Here's a real example. This is the story I'm working on right now. (Thank to everyone who voted.)
The Cepio is an advanced armor and weapons system designed to augment the most powerful soldiers in the galaxy. When a Cepio shipment is attacked by bandits, one accidentally crashes onto Earth and binds to seventeen-year old, Isaac Thomas. Isaac must learn to control the Cepio before it takes over his mind, all while keeping it out of the hands of the bandits and the galactic corporation that wants it back. Because once the Cepio binds to someone, the only way to repossess it is to kill the host.
And the breakdown:

  • Characters: bandits, Isaac, galactic corporation
  • Setting: Earth
  • Ideas: Cepio weapons system, most powerful soldiers, Cepio tries to take over Isaac's mind, bandits and corporation want it, unbinding causes death
  • Progression: Not a lot of progression details here.
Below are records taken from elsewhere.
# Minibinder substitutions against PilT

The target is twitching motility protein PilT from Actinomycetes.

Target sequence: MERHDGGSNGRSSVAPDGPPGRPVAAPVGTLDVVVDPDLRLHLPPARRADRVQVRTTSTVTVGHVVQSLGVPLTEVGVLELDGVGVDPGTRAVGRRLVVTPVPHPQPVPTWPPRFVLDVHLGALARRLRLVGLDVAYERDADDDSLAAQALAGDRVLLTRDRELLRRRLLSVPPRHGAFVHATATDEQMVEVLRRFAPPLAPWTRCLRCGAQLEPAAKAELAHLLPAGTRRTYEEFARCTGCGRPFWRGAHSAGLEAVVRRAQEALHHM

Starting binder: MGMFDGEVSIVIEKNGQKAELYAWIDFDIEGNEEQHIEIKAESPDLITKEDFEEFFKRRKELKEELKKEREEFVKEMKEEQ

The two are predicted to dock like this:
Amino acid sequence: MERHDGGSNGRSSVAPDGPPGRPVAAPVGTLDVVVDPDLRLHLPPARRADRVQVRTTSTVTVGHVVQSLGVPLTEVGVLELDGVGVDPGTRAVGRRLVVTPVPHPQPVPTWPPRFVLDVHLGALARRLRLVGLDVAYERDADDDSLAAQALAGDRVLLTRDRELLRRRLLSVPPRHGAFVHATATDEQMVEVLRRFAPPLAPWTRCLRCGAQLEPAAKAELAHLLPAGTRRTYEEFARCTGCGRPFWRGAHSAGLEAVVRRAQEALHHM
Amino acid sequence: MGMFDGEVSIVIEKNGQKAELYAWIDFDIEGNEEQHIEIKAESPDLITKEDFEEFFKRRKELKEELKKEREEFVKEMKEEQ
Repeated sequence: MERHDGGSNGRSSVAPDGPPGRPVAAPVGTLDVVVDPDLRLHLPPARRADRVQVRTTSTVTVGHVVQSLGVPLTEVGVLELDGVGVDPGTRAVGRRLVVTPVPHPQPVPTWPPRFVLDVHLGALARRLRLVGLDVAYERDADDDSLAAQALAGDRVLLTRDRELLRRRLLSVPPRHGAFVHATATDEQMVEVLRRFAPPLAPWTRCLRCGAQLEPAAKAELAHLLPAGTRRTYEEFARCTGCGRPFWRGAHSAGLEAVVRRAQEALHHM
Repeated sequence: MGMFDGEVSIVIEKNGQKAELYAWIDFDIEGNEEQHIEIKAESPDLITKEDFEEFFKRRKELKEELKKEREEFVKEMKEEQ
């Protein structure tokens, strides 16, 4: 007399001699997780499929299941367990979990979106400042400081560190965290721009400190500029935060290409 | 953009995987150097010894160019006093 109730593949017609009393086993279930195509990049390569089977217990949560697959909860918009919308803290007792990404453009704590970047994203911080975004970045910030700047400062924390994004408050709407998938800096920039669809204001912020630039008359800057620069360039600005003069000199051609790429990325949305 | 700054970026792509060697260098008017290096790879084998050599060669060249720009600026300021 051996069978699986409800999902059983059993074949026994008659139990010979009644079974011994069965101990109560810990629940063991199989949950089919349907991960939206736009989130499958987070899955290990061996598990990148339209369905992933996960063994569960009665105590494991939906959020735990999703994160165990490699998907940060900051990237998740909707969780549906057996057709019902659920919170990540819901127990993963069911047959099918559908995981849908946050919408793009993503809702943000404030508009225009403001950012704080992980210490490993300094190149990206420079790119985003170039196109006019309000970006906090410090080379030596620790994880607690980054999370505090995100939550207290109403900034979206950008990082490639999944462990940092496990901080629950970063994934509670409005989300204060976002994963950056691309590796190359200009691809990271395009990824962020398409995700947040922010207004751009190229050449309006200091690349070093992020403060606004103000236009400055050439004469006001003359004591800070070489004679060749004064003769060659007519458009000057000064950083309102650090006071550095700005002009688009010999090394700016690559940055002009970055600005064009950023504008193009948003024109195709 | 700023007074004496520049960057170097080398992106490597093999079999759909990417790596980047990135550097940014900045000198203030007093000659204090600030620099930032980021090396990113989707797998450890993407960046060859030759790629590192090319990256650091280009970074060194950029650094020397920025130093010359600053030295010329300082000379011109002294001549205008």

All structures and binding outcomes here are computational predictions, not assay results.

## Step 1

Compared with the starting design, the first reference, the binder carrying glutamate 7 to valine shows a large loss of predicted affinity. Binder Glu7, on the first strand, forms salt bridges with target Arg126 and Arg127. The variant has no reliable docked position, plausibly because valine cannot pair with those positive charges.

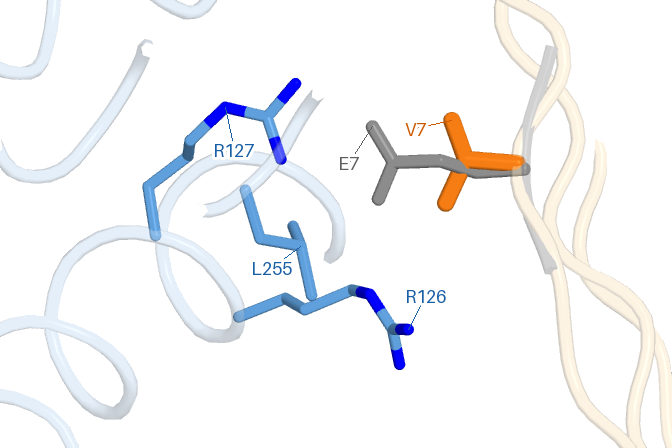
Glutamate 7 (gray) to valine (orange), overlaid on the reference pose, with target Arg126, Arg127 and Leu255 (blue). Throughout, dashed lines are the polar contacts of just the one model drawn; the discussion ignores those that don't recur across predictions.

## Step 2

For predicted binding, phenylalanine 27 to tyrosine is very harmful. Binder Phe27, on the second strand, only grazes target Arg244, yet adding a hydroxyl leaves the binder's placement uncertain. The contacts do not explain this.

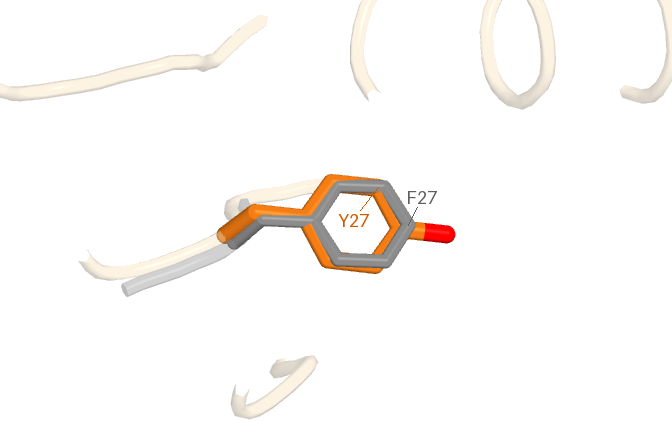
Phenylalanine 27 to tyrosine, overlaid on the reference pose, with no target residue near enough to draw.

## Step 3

Isaac gets the Cepio and a lot of trouble too. We don't know what he does with it, how he uses it, how it changes him, or even the outcome of the story.
As with many of my story embryos, this one is heavy on Ideas. If I'm not careful the Ideas will overshadow everything else and my Characters will seem flat, the Setting will appear blank, and the Progression will feel haphazard and forced.

So, I spend a lot of time fleshing out Characters, planning how things could Progress, and filling out the Setting. What this often means is that my Ideas have to change.

In one of my previous stories, the embryonic Idea that started the whole thing ended up being dropped from the final story altogether. It just didn't work with everything else. But that's okay. I've already got another story that's building around that Idea, and I'll write it someday.

*This picture says to me, "Tug of war is hard, hard work." My muscles tighten just looking at it. And I can almost hear the fibers of the rope grinding and popping from the tension. You can check out other works by Scott Anderson on Flickr.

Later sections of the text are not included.